Purpose and Scope
The higher temperatures of the latest engine designs require the use of Thermal Barrier Coatings (TBC) to allow the cooling air being pumped through the blades to be minimized and thereby improve the efficiency of the engine. The use of TBCs however virtually prevents the use of pyrometry to measure blade and vane temperatures, since the TBCs are approximately 4 times less emissive than metal surfaces, and about 4 times more reflective of the fireball radiation being emitted immediately upstream of the turbine in the combustor.
Thermographic Phosphors have been used in a number of other high temperature applications and hold significant potential for solving our component temperature measurement problems in the engine. Again, no measurement standards currently exist for the use of Thermographic Phosphors. Through the use of Thermographic Phosphors, temperatures can be determined from pulsed-illumination-induced fluorescence of thin phosphor coatings applied to turbine engine surfaces of interest. In a similar fashion, suitable composites of Thermographic phosphors integrated with thermal barrier coatings (TBC) can fluoresce and yield temperature and other indications of TBC health.
The basic components consist of an excitation source (usually a laser or an LED), an optical probe that provides for illumination of the coating and collection of the fluorescence, the coating and the method for applying it, a data acquisition system, and a data analysis protocol.

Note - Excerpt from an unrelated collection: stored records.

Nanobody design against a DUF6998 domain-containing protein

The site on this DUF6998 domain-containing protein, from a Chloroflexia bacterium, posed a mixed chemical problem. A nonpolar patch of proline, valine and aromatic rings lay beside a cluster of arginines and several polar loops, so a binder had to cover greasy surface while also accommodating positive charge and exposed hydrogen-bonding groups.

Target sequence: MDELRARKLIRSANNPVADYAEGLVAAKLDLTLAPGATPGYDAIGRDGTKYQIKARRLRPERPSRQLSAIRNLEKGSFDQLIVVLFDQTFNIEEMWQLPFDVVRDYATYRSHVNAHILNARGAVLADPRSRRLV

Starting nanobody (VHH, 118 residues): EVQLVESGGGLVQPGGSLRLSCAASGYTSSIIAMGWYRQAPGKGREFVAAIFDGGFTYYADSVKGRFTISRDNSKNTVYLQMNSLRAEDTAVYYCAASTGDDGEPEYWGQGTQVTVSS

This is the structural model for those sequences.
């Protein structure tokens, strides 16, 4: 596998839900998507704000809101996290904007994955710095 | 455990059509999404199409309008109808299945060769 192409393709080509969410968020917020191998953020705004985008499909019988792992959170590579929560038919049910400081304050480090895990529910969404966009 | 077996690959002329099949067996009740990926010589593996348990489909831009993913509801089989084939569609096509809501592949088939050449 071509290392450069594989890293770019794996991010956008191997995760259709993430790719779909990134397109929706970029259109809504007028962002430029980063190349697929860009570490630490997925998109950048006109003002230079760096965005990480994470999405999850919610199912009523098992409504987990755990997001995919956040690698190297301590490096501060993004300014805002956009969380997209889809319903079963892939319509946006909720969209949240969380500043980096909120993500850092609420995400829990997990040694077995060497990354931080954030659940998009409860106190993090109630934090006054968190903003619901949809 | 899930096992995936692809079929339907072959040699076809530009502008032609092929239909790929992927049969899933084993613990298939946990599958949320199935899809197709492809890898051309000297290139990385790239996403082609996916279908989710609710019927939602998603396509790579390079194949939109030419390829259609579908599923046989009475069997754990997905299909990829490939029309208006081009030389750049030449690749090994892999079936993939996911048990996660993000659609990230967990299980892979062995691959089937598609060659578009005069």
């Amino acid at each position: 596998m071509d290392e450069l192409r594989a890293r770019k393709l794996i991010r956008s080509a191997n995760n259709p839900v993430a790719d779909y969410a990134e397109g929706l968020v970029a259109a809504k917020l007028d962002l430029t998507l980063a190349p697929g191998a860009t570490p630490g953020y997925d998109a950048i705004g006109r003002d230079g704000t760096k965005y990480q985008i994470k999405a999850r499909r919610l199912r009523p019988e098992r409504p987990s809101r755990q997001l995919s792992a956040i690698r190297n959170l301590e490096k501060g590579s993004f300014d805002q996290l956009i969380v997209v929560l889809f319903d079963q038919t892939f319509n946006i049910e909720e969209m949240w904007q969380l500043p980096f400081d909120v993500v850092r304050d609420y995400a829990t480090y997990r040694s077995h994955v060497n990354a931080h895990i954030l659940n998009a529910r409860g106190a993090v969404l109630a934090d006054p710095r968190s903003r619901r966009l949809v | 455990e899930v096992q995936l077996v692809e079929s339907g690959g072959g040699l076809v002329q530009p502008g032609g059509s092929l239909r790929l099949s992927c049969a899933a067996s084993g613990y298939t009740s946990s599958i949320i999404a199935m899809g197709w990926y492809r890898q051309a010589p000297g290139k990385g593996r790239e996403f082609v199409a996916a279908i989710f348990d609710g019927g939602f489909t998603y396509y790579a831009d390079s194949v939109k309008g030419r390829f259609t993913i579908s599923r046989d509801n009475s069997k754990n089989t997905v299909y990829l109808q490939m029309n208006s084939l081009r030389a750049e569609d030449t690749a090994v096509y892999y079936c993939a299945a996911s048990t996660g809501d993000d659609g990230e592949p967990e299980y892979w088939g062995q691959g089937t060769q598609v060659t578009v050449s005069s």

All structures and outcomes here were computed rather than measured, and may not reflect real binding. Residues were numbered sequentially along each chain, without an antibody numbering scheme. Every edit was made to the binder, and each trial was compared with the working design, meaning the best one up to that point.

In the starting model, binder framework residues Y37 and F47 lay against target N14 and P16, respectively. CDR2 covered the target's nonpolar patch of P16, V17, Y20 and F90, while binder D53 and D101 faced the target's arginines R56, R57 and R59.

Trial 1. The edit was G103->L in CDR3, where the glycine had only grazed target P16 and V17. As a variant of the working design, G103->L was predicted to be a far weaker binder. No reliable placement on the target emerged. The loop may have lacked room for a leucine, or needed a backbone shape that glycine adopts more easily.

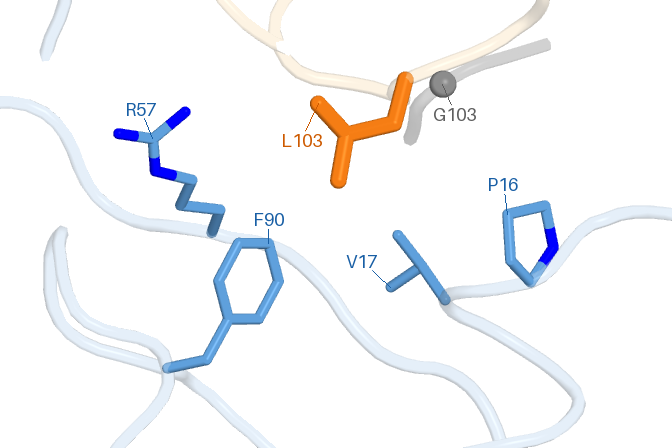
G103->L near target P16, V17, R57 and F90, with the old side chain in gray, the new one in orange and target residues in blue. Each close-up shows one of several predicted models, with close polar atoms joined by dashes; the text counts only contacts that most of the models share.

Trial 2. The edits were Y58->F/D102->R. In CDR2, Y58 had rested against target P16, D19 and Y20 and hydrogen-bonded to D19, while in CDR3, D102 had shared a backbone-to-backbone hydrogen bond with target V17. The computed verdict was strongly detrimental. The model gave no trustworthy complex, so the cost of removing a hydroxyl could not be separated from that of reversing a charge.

Standards for comparing the various approaches and defining appropriate benchmarks are needed. Standardizing the definitions of coating durability, fluorescence efficiency, temperature range, temperature sensitivity and methods for establishing these characteristics, as well as establishing, a set of standards or best practices for the other components of a system are needed. Establishing Standards for Thermographic Phosphors will be a major benefit to both aircraft and power generation engine manufacturers and to sensor vendors alike.